Franco osservò di nuovo il disegno e strinse le labbra. «No, questi tratti nitidi e la distribuzione decisa del colore non combaciano con una persona timorosa. Nel disegno non c’è alcuna esitazione. Al contrario, il vestito rosso indica piuttosto una notevole consapevolezza di sé. Naturalmente è pura interpretazione, ma credo che lei abbia un’apparenza esteriore da mantenere. Se si rivolgesse a te direttamente, dal suo punto di vista sarebbe un segnale di debolezza. Probabilmente vive un conflitto interiore, da una parte sa di aver bisogno d’aiuto, ma dall’altra deve mantenere il controllo della sua vita. Per questo ti prepara, prima di prendere contatto con te, e rivolge la tua attenzione su di lei. Ma sarà lei a decidere quando e come ti affronterà.»

Un rumore di sedie spostate interruppe la loro conversazione. Le due infermiere avevano terminato la pausa e si avviarono verso l’uscita. Sulla porta una delle due si girò verso di loro, fece un cenno del capo pronunciando a bassa voce un «buonanotte» poi uscì dalla mensa insieme alla collega.

«C’è una cosa che mi turba in particolare» riprese Jan, alzando un po’ la voce dopo che la porta si fu chiusa dietro le due donne. «Questa persona evidentemente sa molte cose di me. Conosce il mio numero di telefono alla clinica, sa dove trovarmi e che auto guido. Penso che mi tenga d’occhio. Io, al contrario, non so niente di lei.»

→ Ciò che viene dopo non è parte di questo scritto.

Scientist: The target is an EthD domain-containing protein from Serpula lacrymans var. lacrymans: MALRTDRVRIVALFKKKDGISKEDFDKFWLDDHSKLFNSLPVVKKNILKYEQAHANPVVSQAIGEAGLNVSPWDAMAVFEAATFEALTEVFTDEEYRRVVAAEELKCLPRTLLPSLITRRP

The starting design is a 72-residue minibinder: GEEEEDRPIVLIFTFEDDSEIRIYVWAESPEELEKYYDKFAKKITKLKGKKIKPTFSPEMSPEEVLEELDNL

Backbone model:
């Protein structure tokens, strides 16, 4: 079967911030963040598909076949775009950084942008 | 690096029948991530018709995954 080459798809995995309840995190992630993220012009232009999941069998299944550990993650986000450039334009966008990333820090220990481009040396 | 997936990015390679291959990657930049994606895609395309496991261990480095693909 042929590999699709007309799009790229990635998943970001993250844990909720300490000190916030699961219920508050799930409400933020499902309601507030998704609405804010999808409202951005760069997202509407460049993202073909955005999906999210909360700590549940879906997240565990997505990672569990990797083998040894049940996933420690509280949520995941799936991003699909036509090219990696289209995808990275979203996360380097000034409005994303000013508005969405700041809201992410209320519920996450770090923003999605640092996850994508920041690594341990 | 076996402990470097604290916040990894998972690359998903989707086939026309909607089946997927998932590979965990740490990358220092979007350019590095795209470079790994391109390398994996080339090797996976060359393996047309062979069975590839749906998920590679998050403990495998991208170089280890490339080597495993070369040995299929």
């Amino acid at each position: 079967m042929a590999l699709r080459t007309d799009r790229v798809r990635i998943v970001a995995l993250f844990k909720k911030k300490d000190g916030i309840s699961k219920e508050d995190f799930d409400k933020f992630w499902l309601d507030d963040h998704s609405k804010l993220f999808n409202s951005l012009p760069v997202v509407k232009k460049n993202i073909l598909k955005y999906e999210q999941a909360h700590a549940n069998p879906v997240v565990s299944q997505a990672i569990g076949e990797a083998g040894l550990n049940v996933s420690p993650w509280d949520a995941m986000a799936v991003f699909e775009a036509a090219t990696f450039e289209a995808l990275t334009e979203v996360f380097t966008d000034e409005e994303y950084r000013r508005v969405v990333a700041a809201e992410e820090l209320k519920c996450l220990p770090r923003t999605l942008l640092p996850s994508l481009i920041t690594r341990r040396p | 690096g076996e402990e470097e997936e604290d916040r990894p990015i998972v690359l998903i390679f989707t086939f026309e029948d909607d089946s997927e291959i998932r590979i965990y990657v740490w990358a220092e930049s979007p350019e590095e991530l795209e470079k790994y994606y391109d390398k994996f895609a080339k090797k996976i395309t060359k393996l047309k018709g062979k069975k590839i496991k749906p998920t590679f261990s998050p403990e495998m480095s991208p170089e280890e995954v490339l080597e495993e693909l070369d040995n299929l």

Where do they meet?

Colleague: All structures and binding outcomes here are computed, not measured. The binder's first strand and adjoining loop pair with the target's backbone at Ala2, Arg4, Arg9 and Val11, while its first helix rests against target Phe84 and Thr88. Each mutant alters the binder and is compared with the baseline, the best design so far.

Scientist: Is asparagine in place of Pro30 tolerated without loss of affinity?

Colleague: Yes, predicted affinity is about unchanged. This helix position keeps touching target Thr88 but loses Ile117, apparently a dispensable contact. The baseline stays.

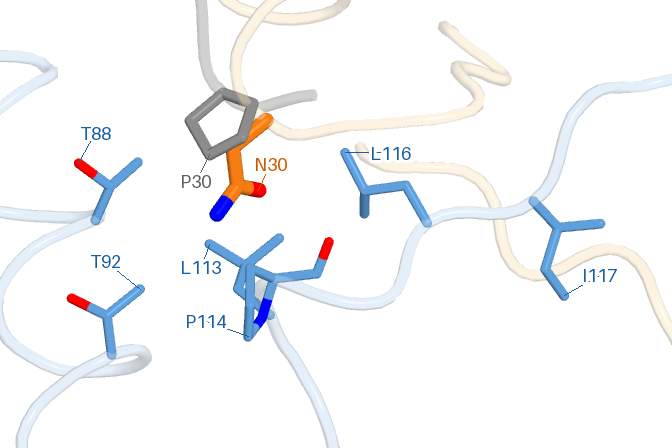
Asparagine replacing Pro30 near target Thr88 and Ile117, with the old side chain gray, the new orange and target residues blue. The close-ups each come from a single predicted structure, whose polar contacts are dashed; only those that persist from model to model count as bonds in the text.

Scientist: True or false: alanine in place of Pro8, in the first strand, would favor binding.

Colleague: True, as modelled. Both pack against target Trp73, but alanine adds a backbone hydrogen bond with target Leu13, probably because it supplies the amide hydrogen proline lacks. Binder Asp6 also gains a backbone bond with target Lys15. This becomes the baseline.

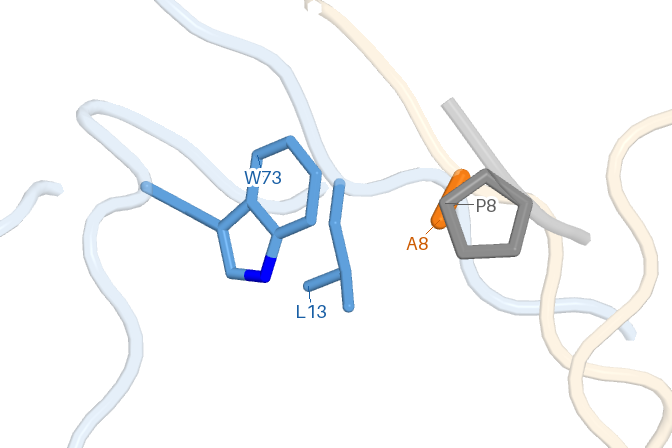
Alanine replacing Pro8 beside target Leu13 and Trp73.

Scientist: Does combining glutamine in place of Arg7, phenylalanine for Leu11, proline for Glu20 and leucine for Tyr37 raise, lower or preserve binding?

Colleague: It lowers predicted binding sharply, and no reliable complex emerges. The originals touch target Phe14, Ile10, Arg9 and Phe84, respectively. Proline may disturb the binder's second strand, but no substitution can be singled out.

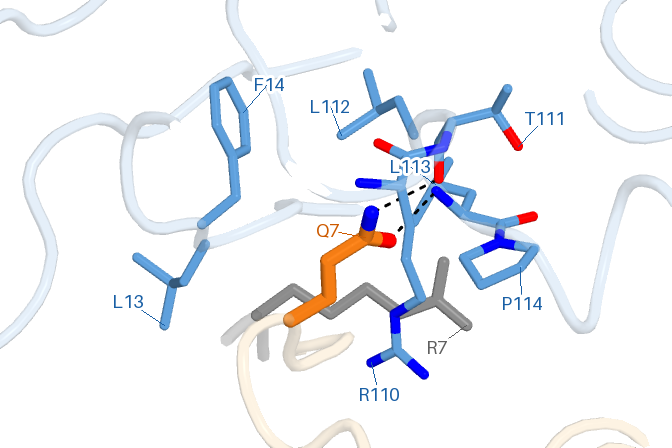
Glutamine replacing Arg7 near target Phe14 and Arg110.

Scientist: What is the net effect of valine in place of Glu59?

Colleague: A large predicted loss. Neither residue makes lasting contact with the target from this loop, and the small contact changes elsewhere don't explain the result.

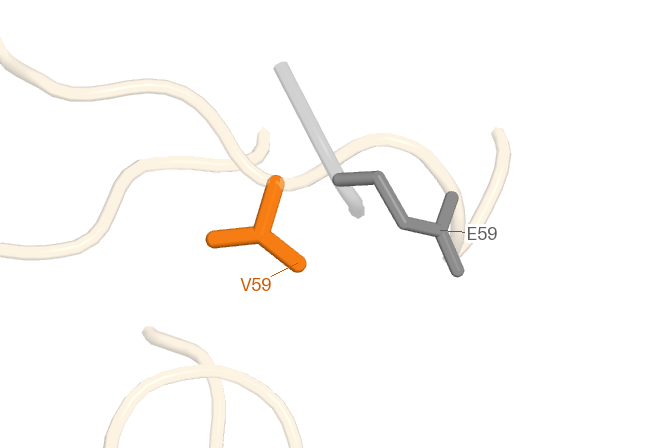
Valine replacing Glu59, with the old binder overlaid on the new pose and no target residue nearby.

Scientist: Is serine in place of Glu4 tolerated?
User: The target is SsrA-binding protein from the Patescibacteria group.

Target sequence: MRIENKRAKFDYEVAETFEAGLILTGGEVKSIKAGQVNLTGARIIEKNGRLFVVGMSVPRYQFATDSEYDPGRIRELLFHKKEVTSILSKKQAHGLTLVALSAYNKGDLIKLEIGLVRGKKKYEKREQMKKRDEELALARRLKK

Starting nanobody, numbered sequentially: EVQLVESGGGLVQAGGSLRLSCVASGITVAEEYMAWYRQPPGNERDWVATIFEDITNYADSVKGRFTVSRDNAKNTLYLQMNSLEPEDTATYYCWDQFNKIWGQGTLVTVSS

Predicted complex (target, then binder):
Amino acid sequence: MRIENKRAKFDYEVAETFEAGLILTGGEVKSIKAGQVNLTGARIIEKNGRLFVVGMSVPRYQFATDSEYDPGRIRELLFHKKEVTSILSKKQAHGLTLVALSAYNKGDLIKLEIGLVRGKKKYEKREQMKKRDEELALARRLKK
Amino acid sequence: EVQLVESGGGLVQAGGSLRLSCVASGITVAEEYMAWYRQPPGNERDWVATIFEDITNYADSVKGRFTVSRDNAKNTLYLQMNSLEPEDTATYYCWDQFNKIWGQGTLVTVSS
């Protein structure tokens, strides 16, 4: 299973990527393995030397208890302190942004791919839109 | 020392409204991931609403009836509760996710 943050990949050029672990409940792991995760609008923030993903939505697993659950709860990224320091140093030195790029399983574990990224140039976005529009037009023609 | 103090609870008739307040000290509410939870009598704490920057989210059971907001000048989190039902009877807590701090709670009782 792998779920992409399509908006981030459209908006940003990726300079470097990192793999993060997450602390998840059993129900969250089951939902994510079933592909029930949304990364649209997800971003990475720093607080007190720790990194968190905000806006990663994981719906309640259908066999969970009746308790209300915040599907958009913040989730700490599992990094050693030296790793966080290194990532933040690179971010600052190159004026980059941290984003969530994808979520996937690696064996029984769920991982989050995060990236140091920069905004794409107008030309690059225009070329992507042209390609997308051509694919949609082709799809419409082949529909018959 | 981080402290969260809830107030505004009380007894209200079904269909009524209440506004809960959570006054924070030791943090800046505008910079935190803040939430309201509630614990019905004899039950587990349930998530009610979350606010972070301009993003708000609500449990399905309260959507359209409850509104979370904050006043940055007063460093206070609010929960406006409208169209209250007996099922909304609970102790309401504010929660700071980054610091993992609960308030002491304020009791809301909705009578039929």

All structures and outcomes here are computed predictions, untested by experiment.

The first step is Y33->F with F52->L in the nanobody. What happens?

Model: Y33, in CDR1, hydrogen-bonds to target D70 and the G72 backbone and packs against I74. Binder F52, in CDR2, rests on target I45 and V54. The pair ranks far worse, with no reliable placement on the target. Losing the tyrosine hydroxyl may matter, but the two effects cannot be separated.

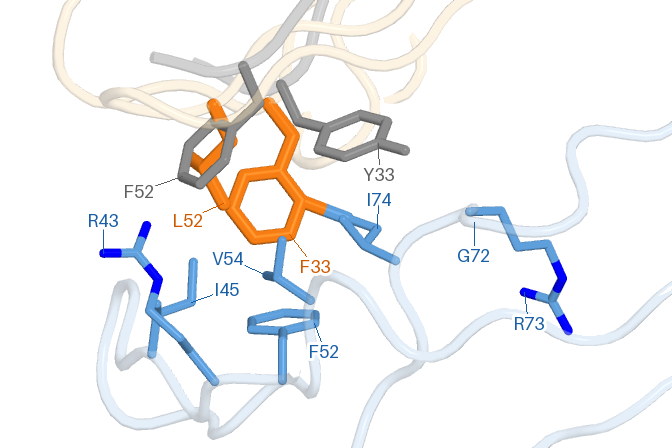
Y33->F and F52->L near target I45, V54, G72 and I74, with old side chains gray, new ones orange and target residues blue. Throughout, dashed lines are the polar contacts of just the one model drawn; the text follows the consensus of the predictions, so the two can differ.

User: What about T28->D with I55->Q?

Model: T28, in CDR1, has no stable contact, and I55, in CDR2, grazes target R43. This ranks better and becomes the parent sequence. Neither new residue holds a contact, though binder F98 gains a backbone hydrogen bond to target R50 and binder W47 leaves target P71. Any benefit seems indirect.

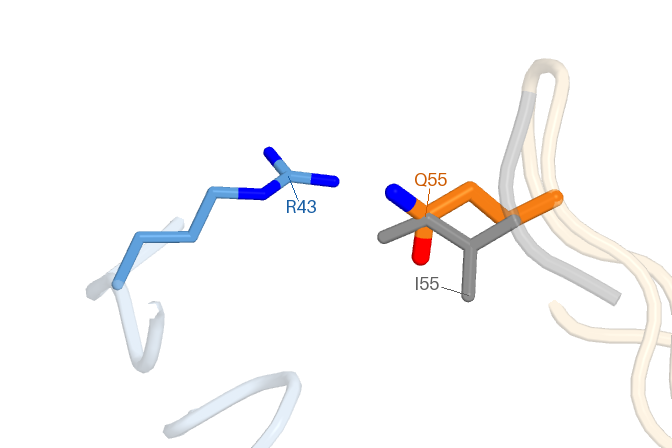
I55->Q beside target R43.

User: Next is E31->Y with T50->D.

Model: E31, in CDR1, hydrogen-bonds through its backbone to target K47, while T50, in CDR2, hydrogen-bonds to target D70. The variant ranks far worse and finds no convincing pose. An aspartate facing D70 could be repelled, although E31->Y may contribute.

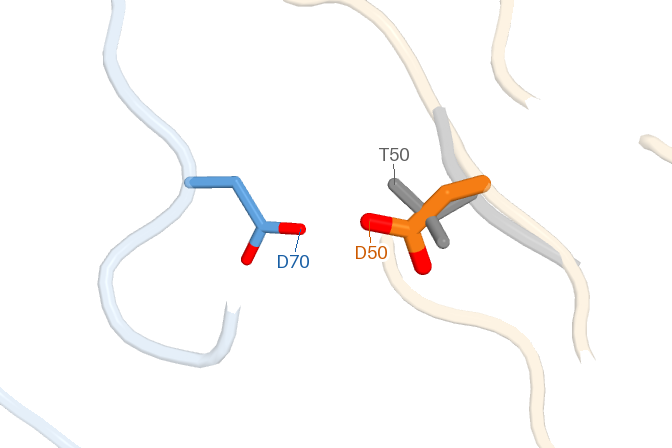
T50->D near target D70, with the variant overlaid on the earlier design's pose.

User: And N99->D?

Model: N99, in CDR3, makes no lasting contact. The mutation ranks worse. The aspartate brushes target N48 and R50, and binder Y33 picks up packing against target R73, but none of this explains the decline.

«Non direi proprio così» ribatté Franco. «In base a questo disegno è bionda e ha un aspetto giovanile, quando si sente inosservata. È precisa, con una tendenza alla maniacalità e probabilmente si sforza di mantenere sempre il controllo in ogni situazione. A intuito opterei per un disturbo neurologico. Inoltre sembra essersi invaghita di te. Perciò deve trovarsi da qualche parte nel tuo ambiente. Questo è già un inizio.»

Jan sospirò. «A parte la faccenda della cotta, la tua descrizione si addice a diverse donne che conosco.»

Franco guardò l’ora, poi raccolse le stoviglie sul vassoio e si alzò.

«Devo tornare in reparto» annunciò, poi aggiunse serio «tieni gli occhi aperti, Jan. A quanto pare la tua ragazza delle rose si trova in grosse difficoltà. A giudicare dalla sua mania di controllo, presumo che non mostri all’esterno la sua vera natura.»

«Secondo te che cos’è?»

«Per come la vedo io, una persona molto disturbata. Forse anche pericolosa. Guarda le mani della bambina. Sono strette a pugno. Come un pugile pronto a combattere.»

Jan guardò la bambina con il vestito rosso. Ecco che cos’era che lo aveva spaventato così tanto la prima volta. Era la gestualità della figura disegnata. La bambina sorrideva, proprio come il gigante. Ma, al contrario del sorriso del gigante, quello della ragazzina non sembrava autentico. Era un sorriso forzato, perché lei in realtà mostrava i pugni all’osservatore.

Attento, sembrava dire, se ti avvicini troppo, dovrai vedertela con me!

«Secondo te quanto potrebbe essere pericolosa?»

Franco si strinse nelle spalle, facendo tintinnare la tazza sul vassoio che teneva in mano. «Difficile da dire. Forse non se ne rende neppure conto. Ma credo che serbi in sé un potenziale aggressivo da non sottovalutare. Contro se stessa e forse anche contro il prossimo. Dopo tutto indossa un vestito rosso, e chi conosce il linguaggio simbolico sa bene che cosa significa questo colore.»